== Extracted material ==
===
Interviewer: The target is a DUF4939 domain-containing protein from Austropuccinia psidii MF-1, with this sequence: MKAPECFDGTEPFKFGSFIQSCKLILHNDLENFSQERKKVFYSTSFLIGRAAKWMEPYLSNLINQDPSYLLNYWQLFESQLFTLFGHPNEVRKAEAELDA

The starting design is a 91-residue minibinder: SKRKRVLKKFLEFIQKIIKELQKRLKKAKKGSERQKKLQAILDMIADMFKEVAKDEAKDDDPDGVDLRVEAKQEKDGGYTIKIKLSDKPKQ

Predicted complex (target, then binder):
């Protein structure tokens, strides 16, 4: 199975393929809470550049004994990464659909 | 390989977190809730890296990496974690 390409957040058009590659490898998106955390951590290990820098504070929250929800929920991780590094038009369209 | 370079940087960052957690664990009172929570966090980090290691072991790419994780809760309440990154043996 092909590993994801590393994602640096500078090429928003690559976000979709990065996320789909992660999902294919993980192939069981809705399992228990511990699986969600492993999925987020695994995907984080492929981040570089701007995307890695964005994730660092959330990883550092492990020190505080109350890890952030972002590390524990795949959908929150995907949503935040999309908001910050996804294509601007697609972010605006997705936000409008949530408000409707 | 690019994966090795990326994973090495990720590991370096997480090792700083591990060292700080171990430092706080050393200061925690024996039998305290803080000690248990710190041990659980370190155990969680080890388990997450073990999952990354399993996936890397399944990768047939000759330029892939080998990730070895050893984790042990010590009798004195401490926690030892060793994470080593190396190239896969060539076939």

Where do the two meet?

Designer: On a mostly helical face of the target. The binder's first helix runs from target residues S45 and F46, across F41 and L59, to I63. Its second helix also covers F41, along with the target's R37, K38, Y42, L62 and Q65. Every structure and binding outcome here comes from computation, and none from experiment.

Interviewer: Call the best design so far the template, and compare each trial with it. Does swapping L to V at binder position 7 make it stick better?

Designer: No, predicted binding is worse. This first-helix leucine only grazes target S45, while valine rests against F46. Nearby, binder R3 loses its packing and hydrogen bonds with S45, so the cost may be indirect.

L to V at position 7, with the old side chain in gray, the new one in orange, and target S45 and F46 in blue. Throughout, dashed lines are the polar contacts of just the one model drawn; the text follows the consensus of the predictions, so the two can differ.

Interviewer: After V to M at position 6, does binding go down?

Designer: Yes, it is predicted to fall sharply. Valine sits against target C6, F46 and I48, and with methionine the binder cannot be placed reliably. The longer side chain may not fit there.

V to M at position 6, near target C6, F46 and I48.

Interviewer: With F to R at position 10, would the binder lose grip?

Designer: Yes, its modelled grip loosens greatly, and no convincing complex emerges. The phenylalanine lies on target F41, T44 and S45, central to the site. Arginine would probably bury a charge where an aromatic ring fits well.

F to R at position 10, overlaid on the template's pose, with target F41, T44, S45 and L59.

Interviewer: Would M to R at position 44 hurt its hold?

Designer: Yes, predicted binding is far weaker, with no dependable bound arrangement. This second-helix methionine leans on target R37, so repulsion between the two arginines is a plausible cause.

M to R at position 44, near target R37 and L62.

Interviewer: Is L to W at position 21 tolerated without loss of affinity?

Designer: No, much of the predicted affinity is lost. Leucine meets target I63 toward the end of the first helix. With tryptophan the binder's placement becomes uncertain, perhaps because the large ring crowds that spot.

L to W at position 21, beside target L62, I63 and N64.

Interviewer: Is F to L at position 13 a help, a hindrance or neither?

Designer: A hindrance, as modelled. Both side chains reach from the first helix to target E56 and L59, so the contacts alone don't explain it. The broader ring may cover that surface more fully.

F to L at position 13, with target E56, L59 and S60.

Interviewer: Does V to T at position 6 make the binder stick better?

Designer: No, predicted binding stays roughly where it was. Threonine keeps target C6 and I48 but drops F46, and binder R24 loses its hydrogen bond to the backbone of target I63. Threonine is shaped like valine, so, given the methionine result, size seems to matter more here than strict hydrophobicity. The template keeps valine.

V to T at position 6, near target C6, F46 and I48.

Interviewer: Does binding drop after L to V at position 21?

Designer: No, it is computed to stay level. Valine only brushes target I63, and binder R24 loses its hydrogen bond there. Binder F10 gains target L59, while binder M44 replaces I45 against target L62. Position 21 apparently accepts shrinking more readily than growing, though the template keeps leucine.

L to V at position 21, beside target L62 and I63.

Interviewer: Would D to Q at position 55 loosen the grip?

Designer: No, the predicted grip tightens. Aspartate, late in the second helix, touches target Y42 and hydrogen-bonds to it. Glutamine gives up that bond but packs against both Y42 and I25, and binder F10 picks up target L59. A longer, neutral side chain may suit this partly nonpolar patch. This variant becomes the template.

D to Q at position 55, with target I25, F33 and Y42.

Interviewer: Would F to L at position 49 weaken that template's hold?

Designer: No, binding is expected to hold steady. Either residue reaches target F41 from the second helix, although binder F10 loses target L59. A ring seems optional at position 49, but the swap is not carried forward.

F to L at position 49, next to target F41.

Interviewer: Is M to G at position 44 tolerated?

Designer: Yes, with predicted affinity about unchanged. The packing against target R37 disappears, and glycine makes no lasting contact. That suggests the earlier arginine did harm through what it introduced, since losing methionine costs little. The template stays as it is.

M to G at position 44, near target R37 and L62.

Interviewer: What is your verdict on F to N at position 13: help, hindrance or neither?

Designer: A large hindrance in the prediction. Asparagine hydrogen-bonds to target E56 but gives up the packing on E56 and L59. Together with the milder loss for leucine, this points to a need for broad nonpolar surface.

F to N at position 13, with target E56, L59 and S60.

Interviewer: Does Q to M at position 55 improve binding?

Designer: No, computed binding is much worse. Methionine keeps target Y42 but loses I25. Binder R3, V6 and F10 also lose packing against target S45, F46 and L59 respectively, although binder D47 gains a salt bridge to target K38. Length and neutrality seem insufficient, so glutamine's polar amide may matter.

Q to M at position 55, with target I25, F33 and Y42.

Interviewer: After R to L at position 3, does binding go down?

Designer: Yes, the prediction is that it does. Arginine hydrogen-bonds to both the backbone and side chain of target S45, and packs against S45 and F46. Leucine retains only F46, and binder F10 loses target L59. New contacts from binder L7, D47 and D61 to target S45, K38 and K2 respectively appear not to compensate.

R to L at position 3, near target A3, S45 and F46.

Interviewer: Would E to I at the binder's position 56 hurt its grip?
===
== Task statement ==
Copy the records above exactly, beginning at the line that contains "F to R at position 10, overlaid" and stopping after the line that contains "V to T at position 6, near".

== Solution to the exercise ==
F to R at position 10, overlaid on the template's pose, with target F41, T44, S45 and L59.

Interviewer: Would M to R at position 44 hurt its hold?

Designer: Yes, predicted binding is far weaker, with no dependable bound arrangement. This second-helix methionine leans on target R37, so repulsion between the two arginines is a plausible cause.

M to R at position 44, near target R37 and L62.

Interviewer: Is L to W at position 21 tolerated without loss of affinity?

Designer: No, much of the predicted affinity is lost. Leucine meets target I63 toward the end of the first helix. With tryptophan the binder's placement becomes uncertain, perhaps because the large ring crowds that spot.

L to W at position 21, beside target L62, I63 and N64.

Interviewer: Is F to L at position 13 a help, a hindrance or neither?

Designer: A hindrance, as modelled. Both side chains reach from the first helix to target E56 and L59, so the contacts alone don't explain it. The broader ring may cover that surface more fully.

F to L at position 13, with target E56, L59 and S60.

Interviewer: Does V to T at position 6 make the binder stick better?

Designer: No, predicted binding stays roughly where it was. Threonine keeps target C6 and I48 but drops F46, and binder R24 loses its hydrogen bond to the backbone of target I63. Threonine is shaped like valine, so, given the methionine result, size seems to matter more here than strict hydrophobicity. The template keeps valine.

V to T at position 6, near target C6, F46 and I48.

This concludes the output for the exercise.